Task data »
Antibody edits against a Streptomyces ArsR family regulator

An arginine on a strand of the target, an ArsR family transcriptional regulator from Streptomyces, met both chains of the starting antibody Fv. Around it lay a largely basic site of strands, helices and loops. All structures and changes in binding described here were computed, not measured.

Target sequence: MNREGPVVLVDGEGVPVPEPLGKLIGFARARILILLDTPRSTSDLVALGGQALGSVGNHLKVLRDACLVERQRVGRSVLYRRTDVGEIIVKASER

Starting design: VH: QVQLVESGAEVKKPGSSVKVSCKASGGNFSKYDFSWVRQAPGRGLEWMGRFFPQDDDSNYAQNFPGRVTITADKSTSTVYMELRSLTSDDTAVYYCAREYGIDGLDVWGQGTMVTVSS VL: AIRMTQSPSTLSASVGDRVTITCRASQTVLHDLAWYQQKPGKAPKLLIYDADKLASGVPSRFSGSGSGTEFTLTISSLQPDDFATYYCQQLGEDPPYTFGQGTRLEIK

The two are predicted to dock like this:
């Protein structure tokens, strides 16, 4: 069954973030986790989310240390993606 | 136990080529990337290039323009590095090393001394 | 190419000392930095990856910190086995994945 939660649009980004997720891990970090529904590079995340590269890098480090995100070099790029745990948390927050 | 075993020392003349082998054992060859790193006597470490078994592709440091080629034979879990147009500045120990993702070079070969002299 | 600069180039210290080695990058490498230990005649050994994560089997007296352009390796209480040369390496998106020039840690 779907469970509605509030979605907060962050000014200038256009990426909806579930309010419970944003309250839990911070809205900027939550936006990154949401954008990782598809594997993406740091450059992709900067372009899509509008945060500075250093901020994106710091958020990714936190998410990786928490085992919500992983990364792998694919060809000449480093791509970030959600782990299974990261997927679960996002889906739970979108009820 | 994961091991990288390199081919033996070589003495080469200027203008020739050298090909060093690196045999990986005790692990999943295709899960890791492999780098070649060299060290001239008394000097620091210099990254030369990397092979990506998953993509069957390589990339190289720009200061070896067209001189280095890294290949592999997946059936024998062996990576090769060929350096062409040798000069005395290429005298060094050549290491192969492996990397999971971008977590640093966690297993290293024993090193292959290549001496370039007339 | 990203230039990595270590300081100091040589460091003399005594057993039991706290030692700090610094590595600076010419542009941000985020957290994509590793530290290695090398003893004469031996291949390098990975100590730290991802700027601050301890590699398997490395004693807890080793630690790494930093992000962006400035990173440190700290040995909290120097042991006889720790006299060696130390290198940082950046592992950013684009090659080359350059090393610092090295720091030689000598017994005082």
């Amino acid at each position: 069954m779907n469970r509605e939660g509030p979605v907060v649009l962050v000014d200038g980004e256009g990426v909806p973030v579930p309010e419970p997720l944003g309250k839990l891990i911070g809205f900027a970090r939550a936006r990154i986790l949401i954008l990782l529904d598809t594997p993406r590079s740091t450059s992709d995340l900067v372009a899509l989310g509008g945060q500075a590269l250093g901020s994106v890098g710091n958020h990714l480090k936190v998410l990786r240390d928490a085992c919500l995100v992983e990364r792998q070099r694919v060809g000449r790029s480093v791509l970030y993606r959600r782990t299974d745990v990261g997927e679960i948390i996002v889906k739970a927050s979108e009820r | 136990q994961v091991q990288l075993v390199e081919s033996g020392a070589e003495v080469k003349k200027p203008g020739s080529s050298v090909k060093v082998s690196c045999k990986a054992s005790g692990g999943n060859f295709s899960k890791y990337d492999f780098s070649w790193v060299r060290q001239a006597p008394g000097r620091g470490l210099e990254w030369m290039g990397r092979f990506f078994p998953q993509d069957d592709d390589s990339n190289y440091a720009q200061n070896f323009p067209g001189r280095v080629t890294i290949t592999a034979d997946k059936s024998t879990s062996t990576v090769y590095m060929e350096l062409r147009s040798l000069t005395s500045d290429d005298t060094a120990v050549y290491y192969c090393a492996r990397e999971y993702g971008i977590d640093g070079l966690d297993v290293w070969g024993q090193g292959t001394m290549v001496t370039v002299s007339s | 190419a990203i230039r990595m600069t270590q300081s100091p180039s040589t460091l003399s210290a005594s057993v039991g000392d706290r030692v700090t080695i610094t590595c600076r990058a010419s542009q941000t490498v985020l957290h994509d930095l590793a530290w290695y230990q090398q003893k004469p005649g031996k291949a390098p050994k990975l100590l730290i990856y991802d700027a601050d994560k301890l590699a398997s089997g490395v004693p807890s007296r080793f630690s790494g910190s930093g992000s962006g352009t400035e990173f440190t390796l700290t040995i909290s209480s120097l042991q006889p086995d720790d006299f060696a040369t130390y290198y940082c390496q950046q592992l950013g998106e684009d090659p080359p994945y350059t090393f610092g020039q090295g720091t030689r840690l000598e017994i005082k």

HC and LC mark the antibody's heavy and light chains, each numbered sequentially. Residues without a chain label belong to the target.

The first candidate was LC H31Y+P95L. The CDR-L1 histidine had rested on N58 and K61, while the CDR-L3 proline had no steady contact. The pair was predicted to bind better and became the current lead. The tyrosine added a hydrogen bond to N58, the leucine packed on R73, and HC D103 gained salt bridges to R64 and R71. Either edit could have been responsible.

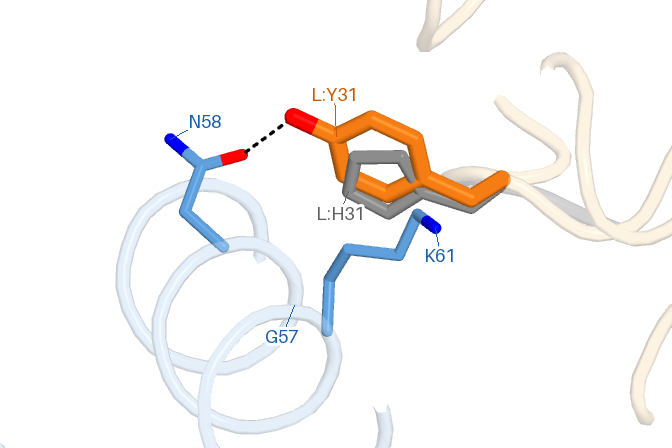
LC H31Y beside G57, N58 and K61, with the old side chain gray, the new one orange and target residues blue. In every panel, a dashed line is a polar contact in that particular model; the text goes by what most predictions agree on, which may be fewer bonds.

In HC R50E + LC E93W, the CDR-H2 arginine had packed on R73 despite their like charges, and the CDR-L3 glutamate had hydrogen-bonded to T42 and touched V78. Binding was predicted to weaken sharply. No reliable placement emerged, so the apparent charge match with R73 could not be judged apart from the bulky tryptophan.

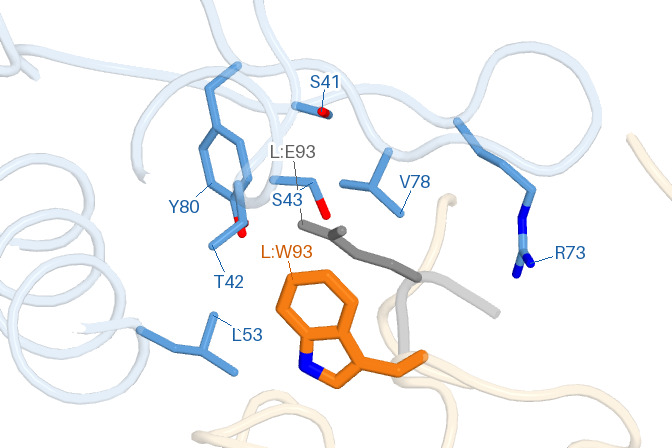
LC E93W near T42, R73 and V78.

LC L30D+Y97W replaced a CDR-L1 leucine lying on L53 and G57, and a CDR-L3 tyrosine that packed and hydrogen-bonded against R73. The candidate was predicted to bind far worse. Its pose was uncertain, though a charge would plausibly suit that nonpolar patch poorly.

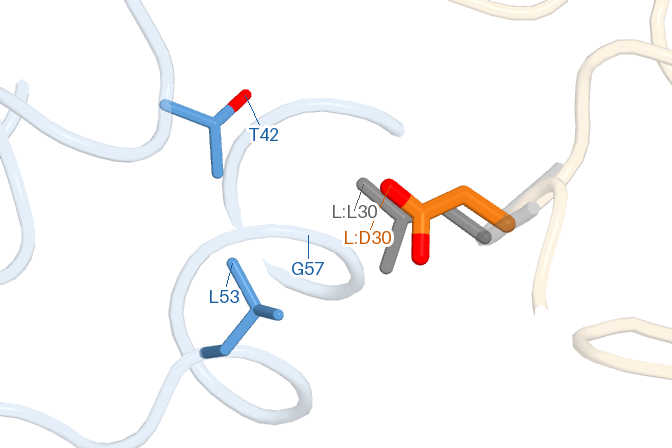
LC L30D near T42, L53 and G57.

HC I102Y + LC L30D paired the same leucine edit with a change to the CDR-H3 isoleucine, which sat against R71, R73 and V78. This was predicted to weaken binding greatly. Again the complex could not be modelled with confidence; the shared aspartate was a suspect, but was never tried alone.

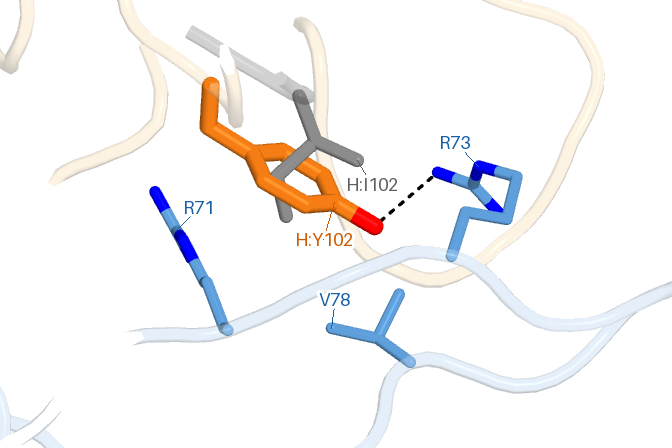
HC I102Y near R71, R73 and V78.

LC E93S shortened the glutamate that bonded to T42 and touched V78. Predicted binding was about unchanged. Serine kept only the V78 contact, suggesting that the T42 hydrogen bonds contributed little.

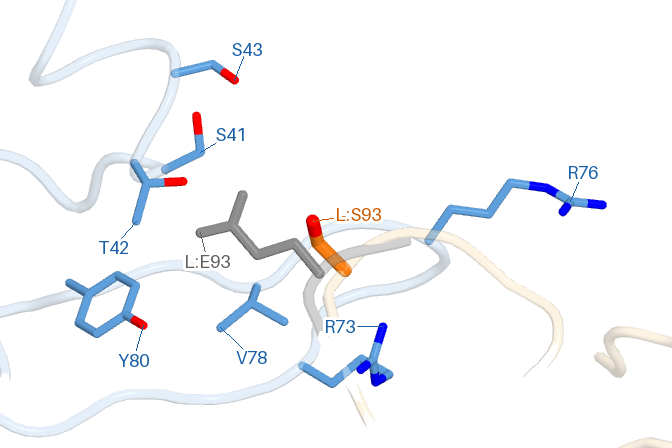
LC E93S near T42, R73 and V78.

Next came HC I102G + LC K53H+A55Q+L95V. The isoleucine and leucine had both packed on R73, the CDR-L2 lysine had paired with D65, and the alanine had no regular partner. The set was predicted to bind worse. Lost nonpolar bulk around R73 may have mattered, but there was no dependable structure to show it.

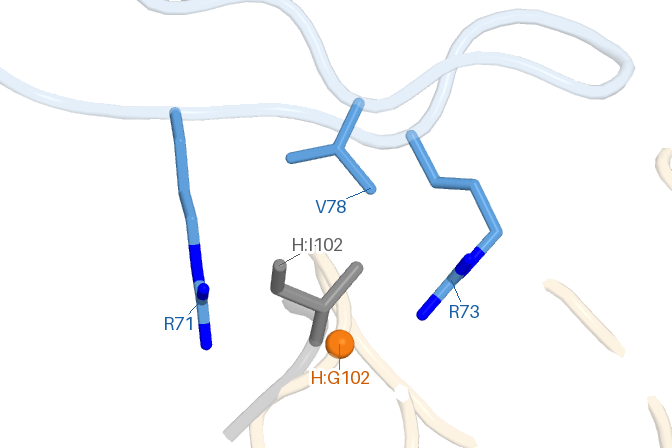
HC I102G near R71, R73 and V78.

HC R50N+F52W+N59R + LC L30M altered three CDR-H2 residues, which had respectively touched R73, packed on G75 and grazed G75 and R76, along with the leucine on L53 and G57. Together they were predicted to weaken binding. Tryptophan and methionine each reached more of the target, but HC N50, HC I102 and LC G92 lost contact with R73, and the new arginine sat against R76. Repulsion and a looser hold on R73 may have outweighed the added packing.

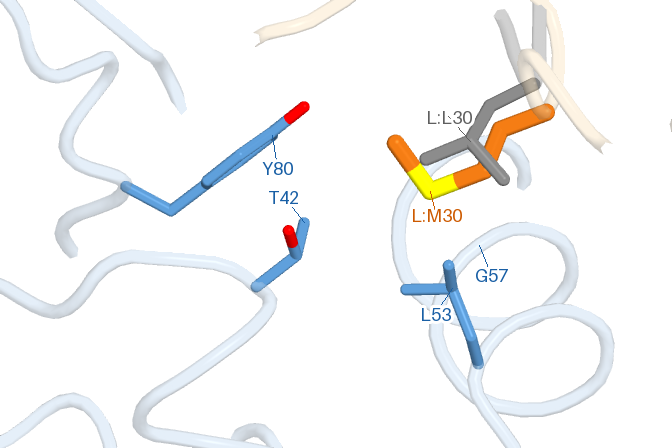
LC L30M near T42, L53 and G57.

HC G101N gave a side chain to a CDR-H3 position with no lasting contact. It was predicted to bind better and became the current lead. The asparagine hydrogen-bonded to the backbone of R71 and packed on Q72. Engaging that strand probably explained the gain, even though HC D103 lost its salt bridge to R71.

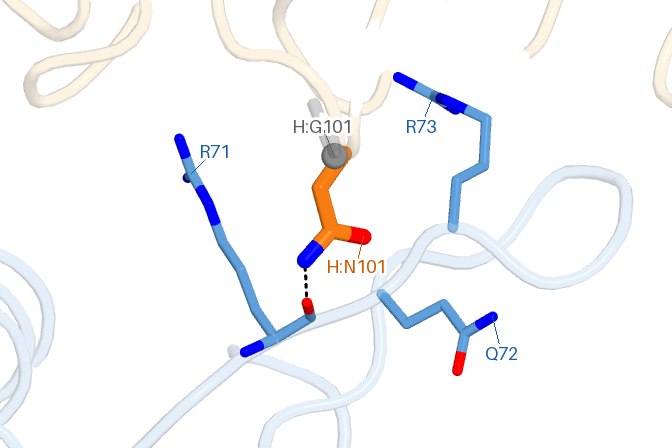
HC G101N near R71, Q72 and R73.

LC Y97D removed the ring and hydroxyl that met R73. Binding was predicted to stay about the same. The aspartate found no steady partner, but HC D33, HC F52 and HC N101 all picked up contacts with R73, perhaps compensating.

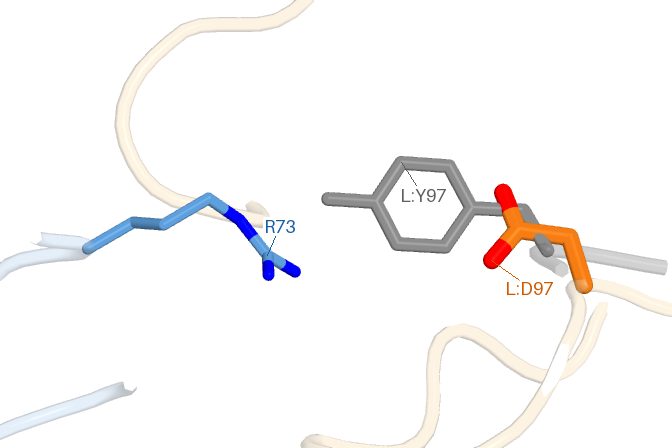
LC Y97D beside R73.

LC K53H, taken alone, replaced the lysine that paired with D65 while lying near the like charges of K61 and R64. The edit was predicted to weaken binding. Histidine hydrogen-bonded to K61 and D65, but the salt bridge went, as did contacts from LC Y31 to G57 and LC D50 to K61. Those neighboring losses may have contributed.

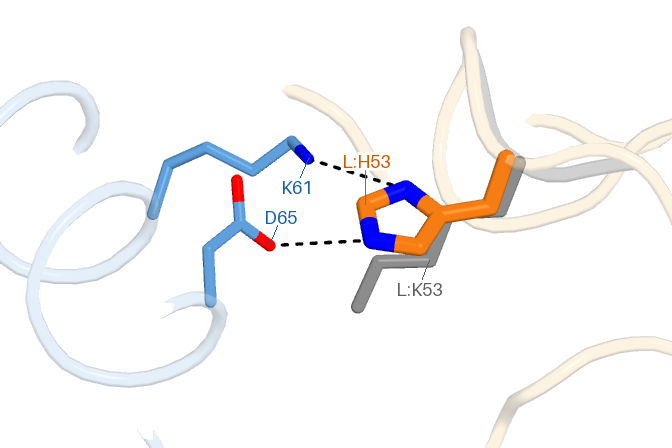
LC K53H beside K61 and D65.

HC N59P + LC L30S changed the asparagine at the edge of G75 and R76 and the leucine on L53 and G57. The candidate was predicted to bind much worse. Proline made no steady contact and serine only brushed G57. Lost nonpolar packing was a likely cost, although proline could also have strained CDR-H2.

Task » Please write out the material word for word from its first line through the line holding "The two are", including both, and no line past it.

Answer for this exercise »
Antibody edits against a Streptomyces ArsR family regulator

An arginine on a strand of the target, an ArsR family transcriptional regulator from Streptomyces, met both chains of the starting antibody Fv. Around it lay a largely basic site of strands, helices and loops. All structures and changes in binding described here were computed, not measured.

Target sequence: MNREGPVVLVDGEGVPVPEPLGKLIGFARARILILLDTPRSTSDLVALGGQALGSVGNHLKVLRDACLVERQRVGRSVLYRRTDVGEIIVKASER

Starting design: VH: QVQLVESGAEVKKPGSSVKVSCKASGGNFSKYDFSWVRQAPGRGLEWMGRFFPQDDDSNYAQNFPGRVTITADKSTSTVYMELRSLTSDDTAVYYCAREYGIDGLDVWGQGTMVTVSS VL: AIRMTQSPSTLSASVGDRVTITCRASQTVLHDLAWYQQKPGKAPKLLIYDADKLASGVPSRFSGSGSGTEFTLTISSLQPDDFATYYCQQLGEDPPYTFGQGTRLEIK

The two are predicted to dock like this:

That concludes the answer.